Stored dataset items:
- - -

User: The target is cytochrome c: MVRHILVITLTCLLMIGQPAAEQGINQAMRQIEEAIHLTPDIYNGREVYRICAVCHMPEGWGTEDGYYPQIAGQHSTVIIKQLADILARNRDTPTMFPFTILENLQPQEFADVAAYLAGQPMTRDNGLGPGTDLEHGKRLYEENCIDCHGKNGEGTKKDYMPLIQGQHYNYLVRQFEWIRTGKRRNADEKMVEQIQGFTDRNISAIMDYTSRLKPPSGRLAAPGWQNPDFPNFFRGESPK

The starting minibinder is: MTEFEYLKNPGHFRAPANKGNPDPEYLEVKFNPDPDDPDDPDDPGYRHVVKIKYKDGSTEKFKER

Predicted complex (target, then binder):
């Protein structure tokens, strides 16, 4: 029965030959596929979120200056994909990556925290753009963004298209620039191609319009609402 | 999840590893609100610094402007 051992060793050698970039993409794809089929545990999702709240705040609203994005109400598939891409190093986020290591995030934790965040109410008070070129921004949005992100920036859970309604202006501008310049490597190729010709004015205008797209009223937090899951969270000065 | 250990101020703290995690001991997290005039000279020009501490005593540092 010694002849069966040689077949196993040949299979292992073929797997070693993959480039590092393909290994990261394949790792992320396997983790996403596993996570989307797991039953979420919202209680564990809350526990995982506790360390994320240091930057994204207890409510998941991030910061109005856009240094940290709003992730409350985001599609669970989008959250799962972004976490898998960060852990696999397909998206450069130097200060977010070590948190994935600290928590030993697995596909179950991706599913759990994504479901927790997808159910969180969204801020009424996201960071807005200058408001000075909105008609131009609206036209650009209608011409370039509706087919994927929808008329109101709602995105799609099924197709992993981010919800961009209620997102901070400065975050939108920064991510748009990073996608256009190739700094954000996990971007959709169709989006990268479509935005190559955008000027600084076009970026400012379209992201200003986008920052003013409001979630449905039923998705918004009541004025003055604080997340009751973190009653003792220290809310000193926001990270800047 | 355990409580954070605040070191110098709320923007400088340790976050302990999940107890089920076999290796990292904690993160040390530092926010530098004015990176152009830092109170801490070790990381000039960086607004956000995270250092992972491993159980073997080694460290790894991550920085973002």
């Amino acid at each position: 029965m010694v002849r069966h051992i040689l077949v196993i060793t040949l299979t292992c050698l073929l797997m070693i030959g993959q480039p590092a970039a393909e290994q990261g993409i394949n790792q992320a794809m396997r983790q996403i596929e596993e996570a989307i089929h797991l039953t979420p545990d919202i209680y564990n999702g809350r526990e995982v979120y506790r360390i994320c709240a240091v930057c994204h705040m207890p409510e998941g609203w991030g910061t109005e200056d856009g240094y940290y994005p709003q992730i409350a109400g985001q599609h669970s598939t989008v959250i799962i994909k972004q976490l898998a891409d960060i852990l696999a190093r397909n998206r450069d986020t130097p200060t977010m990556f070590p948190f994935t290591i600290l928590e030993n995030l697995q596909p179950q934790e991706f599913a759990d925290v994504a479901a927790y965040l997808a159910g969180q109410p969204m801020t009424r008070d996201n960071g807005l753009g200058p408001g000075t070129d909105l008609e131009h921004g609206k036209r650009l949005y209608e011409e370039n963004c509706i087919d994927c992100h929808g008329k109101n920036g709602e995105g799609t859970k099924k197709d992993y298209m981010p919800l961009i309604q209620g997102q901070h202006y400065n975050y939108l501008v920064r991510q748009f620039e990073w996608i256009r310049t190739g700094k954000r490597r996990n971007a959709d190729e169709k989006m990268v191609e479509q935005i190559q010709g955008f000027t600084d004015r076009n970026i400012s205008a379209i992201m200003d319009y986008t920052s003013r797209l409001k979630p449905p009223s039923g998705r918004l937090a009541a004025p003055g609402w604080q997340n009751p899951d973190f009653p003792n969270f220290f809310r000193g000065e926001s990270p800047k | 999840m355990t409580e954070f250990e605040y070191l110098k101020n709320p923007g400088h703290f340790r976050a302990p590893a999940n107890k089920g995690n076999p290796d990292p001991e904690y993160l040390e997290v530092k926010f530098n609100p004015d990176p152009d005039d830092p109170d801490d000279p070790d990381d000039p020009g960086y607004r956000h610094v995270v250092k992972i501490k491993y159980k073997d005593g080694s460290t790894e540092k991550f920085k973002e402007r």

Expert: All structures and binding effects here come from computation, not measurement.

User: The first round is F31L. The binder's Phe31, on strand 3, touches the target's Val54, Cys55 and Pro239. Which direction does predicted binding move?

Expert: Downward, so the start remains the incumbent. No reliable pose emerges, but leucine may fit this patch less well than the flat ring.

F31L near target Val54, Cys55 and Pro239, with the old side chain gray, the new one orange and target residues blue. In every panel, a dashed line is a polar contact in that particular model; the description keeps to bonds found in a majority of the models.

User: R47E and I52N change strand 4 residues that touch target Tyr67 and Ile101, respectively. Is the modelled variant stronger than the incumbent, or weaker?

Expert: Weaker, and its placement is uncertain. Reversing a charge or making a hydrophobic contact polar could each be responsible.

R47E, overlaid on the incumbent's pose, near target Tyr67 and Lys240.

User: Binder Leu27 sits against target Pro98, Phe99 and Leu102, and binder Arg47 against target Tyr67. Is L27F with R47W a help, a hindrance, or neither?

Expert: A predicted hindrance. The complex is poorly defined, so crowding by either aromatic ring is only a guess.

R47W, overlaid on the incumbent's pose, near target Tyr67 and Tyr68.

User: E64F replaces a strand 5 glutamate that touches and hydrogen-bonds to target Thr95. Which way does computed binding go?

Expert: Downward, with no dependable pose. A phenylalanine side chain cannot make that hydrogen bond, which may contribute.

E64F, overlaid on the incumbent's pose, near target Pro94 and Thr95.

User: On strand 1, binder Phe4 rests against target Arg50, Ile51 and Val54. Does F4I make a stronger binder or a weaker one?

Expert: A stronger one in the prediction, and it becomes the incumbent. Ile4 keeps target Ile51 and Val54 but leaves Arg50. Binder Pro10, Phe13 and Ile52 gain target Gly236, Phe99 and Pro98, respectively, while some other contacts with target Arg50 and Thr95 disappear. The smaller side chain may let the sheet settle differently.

- - -

* _What you are asked to do_:
Exactly as they stand, set down the lines from the top of the data through the line with "Predicted complex (target, then".

* _Expected answer_:
User: The target is cytochrome c: MVRHILVITLTCLLMIGQPAAEQGINQAMRQIEEAIHLTPDIYNGREVYRICAVCHMPEGWGTEDGYYPQIAGQHSTVIIKQLADILARNRDTPTMFPFTILENLQPQEFADVAAYLAGQPMTRDNGLGPGTDLEHGKRLYEENCIDCHGKNGEGTKKDYMPLIQGQHYNYLVRQFEWIRTGKRRNADEKMVEQIQGFTDRNISAIMDYTSRLKPPSGRLAAPGWQNPDFPNFFRGESPK

The starting minibinder is: MTEFEYLKNPGHFRAPANKGNPDPEYLEVKFNPDPDDPDDPDDPGYRHVVKIKYKDGSTEKFKER

Predicted complex (target, then binder):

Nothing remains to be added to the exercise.